[Data items]
════════════════════
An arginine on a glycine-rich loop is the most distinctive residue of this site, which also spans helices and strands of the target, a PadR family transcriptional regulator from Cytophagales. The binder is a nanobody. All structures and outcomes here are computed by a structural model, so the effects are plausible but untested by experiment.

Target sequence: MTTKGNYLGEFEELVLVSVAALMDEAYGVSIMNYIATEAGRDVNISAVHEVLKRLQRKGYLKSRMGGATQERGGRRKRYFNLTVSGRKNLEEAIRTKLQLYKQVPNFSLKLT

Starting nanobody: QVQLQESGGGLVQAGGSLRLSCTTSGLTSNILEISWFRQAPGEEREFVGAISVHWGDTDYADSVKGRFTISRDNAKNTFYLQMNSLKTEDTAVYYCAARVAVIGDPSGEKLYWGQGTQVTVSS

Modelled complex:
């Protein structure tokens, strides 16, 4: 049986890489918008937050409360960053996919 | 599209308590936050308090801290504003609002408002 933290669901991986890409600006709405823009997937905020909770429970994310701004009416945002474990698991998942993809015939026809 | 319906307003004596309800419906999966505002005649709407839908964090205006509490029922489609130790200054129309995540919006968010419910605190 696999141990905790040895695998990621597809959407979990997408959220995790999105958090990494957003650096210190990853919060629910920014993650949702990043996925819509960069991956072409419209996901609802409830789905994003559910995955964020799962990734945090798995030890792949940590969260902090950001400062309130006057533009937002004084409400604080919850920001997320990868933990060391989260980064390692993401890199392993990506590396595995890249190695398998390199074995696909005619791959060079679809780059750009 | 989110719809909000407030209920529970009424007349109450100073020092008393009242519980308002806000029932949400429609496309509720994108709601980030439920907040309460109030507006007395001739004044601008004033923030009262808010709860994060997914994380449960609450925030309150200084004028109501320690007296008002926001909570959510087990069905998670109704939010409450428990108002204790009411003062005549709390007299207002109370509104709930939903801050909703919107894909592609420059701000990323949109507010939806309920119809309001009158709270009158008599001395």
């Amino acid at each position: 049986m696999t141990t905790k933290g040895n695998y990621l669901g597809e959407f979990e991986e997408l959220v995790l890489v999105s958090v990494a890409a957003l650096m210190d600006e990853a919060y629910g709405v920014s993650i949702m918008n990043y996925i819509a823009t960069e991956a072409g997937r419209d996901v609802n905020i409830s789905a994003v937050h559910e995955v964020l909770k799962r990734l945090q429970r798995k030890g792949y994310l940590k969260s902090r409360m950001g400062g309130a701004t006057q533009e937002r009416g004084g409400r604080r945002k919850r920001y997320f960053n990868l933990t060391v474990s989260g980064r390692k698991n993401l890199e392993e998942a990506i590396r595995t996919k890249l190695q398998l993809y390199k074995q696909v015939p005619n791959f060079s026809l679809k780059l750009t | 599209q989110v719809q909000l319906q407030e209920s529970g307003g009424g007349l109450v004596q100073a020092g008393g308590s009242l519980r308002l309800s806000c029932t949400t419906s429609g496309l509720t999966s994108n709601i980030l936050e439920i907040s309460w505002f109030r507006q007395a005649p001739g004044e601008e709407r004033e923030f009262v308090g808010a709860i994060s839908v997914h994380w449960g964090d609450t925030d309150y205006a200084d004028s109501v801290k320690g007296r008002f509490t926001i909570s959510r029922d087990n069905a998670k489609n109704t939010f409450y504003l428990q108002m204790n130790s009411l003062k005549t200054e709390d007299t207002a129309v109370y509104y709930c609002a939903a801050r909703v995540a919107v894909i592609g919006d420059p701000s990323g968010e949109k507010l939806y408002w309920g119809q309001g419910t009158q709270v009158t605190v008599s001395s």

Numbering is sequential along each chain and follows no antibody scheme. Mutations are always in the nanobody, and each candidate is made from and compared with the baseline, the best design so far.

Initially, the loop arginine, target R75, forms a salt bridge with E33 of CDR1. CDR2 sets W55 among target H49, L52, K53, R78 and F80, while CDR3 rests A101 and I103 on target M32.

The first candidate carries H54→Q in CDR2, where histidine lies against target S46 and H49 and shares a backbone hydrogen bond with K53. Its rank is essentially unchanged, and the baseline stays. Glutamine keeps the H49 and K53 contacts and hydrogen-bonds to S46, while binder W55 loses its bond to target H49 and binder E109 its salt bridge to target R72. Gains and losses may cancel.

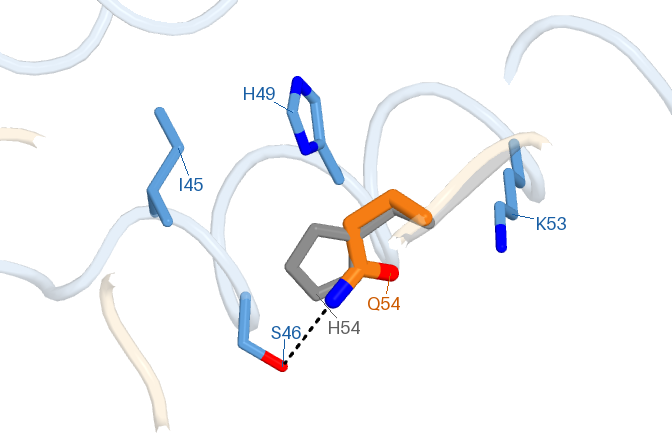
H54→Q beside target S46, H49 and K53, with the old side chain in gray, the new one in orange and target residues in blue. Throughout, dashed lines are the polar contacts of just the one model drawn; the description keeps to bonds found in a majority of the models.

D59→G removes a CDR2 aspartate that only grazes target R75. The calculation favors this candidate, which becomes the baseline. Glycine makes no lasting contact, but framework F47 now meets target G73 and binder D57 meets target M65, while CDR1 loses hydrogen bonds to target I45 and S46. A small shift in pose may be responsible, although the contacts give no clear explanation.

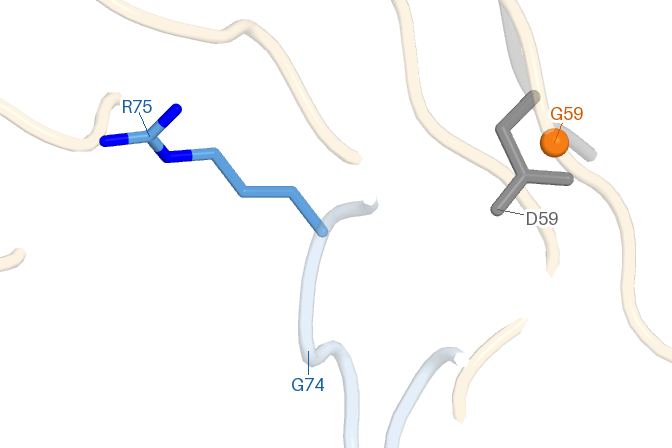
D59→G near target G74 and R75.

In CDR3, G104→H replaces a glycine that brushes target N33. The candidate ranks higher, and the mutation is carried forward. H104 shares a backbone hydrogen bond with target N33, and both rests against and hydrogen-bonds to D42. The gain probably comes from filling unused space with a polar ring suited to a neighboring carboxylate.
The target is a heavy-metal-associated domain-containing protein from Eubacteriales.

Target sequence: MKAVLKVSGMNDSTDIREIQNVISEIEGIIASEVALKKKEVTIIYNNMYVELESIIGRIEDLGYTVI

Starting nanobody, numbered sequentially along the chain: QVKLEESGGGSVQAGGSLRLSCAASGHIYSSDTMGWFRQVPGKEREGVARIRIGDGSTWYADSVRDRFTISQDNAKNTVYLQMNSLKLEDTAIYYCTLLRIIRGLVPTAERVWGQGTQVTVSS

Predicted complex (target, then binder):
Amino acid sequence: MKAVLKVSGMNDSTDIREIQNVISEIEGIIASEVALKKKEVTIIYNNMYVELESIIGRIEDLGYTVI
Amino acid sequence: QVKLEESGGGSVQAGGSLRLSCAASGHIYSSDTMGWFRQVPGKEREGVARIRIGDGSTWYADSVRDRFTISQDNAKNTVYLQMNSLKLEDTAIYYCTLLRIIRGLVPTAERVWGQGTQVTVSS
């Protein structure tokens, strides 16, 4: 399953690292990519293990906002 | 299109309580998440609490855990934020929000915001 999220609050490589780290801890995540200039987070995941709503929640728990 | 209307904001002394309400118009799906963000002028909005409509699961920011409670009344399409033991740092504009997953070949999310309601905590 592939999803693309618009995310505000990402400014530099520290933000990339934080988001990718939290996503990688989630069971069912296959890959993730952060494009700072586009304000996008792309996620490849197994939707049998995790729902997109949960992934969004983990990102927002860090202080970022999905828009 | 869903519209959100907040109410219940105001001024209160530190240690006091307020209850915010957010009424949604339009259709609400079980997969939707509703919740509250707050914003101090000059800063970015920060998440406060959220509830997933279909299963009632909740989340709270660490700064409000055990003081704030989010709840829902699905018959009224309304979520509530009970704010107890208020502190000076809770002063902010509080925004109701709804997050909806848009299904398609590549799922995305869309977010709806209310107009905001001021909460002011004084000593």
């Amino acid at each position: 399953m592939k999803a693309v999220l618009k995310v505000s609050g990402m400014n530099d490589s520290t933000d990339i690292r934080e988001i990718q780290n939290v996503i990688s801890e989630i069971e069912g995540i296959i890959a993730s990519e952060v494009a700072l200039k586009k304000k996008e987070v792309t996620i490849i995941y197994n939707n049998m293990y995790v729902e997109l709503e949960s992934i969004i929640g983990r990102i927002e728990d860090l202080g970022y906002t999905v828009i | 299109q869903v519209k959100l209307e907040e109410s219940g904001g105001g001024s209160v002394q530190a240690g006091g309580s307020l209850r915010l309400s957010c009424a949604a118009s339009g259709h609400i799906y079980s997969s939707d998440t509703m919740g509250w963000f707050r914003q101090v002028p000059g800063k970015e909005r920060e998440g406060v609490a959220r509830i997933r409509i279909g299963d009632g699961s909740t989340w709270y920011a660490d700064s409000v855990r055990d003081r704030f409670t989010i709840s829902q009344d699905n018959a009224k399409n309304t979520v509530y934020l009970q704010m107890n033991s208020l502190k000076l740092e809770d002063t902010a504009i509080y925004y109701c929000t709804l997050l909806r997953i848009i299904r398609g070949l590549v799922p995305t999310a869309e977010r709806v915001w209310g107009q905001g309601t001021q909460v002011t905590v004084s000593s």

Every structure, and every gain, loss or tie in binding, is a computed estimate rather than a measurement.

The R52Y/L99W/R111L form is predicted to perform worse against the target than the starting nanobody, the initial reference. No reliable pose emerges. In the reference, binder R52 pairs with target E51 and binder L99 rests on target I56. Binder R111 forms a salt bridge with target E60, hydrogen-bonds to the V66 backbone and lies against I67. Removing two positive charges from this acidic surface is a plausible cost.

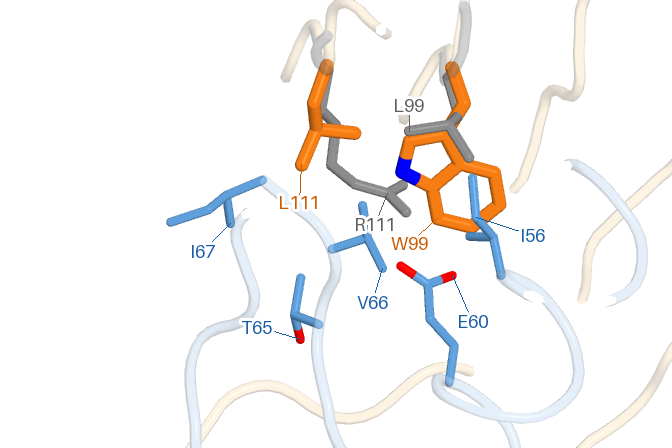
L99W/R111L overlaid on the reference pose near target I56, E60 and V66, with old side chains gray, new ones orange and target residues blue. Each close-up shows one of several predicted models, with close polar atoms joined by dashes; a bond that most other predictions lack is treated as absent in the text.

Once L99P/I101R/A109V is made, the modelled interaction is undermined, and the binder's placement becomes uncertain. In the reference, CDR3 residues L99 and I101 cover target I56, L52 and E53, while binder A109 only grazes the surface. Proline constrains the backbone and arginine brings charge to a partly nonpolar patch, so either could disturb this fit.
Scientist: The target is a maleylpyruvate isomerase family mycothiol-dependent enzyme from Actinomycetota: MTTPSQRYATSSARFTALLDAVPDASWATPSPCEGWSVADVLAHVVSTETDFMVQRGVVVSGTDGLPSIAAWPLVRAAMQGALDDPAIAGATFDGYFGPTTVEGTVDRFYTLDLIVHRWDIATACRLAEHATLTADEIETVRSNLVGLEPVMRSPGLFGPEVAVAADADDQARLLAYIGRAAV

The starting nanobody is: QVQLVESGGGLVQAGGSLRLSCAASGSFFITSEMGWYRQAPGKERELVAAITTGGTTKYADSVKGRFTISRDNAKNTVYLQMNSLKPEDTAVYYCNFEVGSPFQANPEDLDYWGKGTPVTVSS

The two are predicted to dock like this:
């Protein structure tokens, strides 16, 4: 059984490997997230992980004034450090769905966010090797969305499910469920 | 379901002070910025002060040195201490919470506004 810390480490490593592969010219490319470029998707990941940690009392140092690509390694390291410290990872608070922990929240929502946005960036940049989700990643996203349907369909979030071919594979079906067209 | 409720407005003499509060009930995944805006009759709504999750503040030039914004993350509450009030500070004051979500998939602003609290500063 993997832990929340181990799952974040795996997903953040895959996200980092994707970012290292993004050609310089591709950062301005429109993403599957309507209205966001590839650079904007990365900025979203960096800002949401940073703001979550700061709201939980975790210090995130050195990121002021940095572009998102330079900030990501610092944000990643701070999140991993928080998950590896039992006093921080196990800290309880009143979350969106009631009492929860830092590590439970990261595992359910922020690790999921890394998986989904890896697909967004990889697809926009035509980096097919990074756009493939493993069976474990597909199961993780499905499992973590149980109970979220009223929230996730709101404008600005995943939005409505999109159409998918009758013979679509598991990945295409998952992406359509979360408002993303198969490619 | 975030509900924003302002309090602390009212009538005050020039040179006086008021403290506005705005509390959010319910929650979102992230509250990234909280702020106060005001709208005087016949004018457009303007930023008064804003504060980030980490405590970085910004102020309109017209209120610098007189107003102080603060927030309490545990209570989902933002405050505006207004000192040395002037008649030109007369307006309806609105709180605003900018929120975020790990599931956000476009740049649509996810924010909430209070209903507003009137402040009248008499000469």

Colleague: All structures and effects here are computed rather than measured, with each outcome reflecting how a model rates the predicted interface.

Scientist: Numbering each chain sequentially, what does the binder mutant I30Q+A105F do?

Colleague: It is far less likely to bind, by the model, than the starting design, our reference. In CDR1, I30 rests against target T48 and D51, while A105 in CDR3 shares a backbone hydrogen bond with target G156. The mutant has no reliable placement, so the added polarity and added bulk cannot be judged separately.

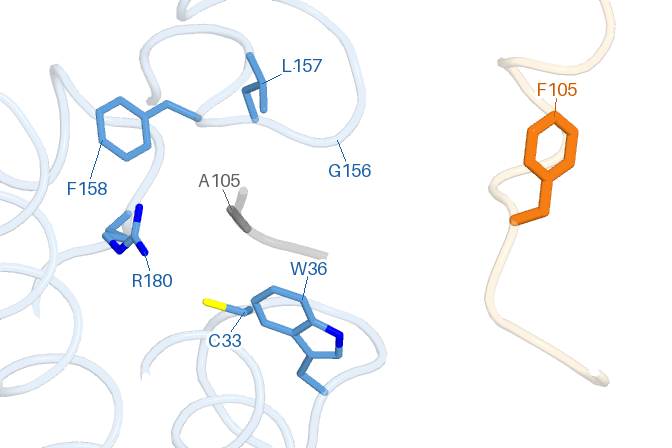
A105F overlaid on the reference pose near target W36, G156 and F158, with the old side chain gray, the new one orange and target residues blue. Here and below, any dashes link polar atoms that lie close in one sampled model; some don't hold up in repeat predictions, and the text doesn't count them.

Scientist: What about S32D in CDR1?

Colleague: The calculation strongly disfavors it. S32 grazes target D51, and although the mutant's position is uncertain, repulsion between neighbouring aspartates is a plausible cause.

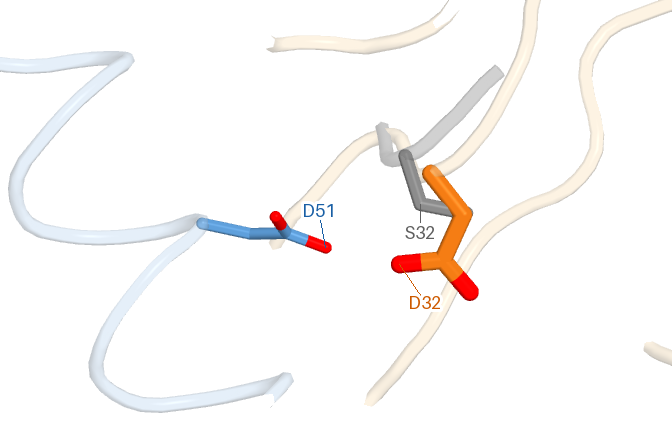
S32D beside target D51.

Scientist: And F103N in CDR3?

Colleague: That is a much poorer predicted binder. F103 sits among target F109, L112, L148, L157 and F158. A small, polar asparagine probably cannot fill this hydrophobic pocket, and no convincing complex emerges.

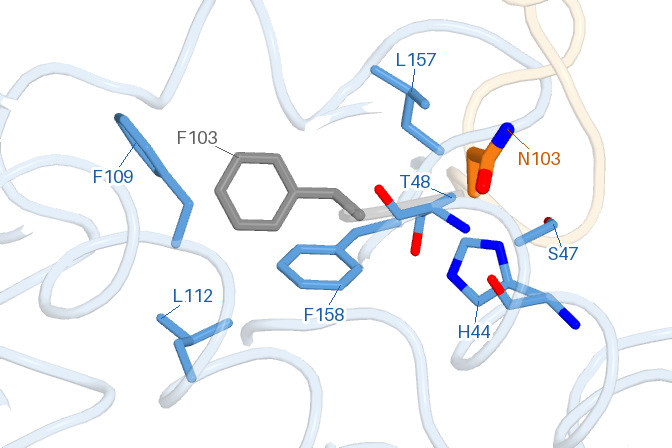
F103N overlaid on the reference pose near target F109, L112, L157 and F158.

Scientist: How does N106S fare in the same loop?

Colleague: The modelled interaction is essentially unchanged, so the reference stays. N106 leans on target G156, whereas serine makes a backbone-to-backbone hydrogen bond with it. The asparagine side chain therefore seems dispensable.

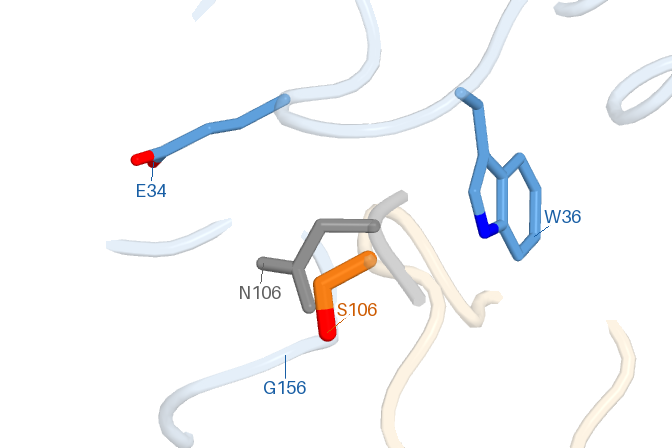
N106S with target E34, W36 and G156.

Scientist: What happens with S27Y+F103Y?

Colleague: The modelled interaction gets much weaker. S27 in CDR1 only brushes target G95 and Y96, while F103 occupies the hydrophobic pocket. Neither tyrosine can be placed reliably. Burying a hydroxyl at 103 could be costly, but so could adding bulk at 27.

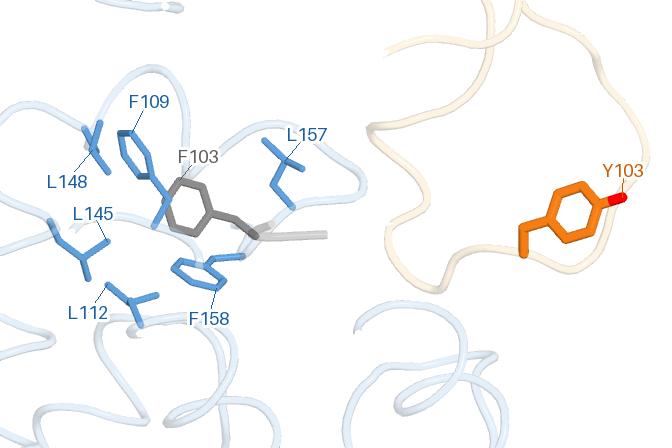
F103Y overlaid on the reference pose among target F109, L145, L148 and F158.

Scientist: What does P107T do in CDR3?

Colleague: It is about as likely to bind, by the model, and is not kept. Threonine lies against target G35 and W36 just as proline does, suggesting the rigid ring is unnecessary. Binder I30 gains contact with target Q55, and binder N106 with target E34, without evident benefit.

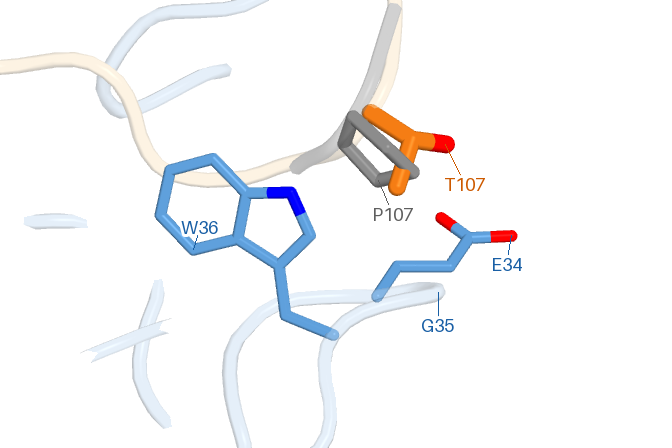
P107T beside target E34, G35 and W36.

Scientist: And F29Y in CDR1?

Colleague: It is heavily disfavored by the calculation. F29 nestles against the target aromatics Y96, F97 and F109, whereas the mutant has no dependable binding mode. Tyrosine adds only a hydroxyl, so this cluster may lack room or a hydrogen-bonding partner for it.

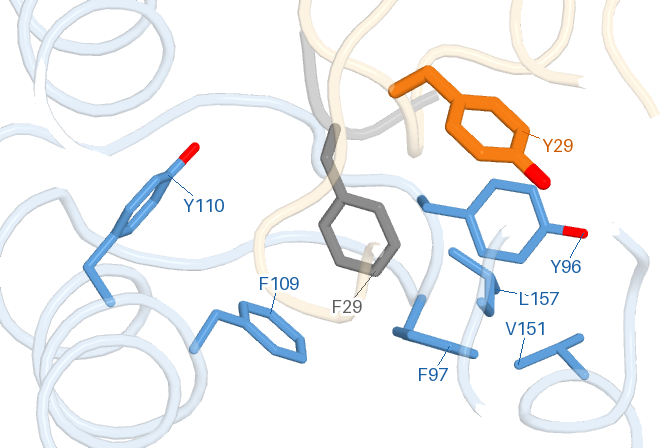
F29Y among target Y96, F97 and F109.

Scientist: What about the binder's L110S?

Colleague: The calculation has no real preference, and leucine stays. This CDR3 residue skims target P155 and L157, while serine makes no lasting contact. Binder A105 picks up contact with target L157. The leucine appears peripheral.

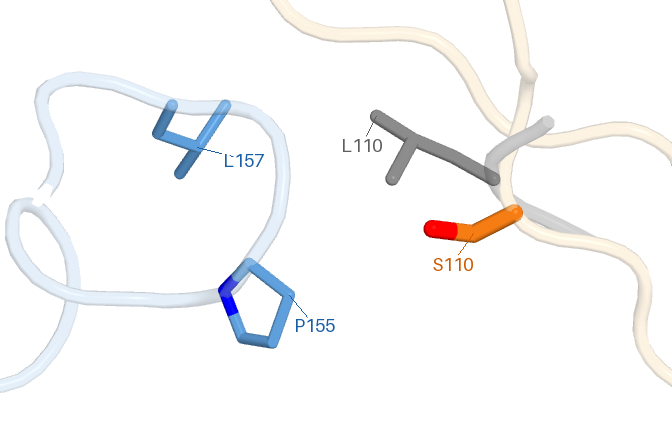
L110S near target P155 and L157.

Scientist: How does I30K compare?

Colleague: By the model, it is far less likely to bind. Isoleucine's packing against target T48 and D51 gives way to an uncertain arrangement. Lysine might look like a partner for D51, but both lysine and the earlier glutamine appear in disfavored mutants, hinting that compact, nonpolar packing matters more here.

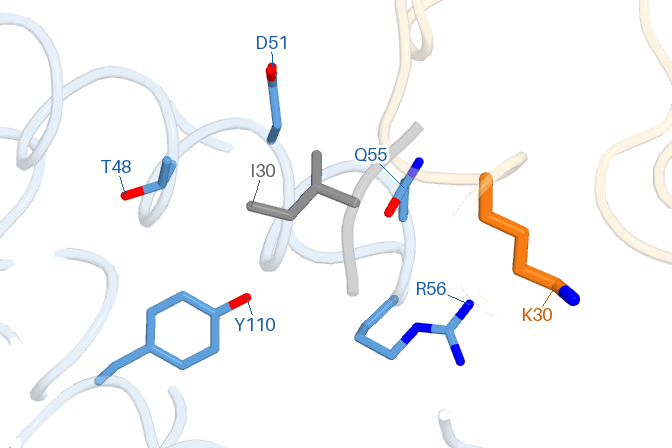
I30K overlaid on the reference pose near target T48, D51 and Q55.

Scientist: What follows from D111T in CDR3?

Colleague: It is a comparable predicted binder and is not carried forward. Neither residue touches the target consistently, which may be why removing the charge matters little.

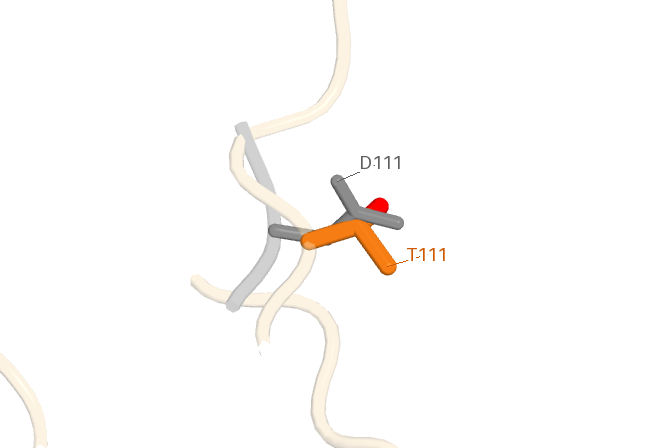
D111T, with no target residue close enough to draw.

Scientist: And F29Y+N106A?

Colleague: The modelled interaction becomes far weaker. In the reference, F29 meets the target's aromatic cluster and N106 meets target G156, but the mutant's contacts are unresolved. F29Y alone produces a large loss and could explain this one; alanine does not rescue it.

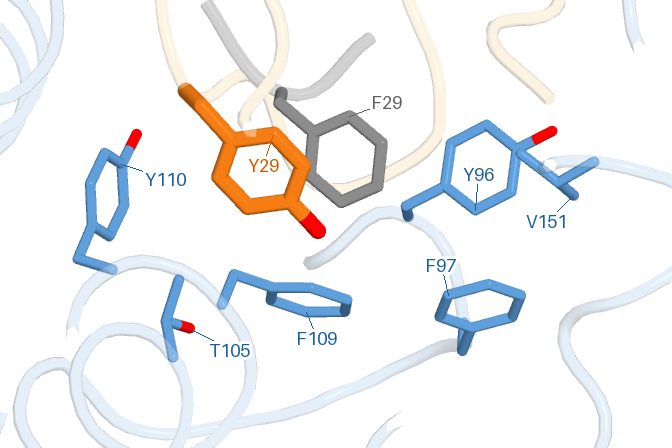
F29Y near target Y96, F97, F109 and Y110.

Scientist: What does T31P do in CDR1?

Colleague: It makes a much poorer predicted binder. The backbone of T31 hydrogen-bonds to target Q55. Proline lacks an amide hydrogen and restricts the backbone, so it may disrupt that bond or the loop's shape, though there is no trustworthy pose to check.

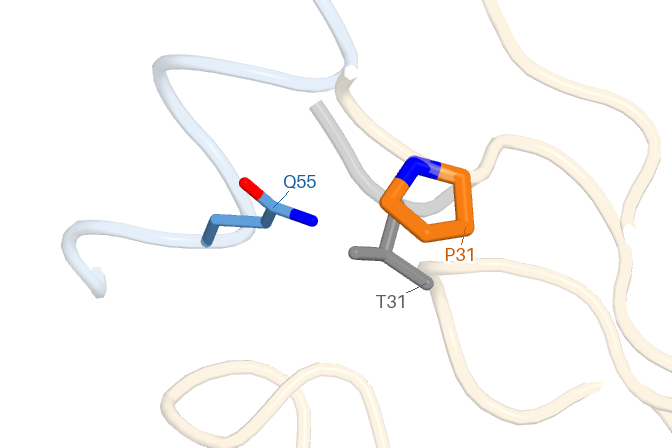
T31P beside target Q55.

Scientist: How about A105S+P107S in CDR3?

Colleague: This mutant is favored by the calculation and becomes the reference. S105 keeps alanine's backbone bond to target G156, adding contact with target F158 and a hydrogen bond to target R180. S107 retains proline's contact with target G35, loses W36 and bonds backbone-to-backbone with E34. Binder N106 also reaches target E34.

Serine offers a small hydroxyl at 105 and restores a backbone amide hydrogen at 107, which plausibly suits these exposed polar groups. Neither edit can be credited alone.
════════════════════
● Task objective
Using the records above, return verbatim only the part that opens with the line containing "F103N overlaid on" and closes with the line containing "Colleague: The modelled interaction gets"; pictures stay out.

● Solution for this problem
F103N overlaid on the reference pose near target F109, L112, L157 and F158.

Scientist: How does N106S fare in the same loop?

Colleague: The modelled interaction is essentially unchanged, so the reference stays. N106 leans on target G156, whereas serine makes a backbone-to-backbone hydrogen bond with it. The asparagine side chain therefore seems dispensable.

N106S with target E34, W36 and G156.

Scientist: What happens with S27Y+F103Y?

Colleague: The modelled interaction gets much weaker. S27 in CDR1 only brushes target G95 and Y96, while F103 occupies the hydrophobic pocket. Neither tyrosine can be placed reliably. Burying a hydroxyl at 103 could be costly, but so could adding bulk at 27.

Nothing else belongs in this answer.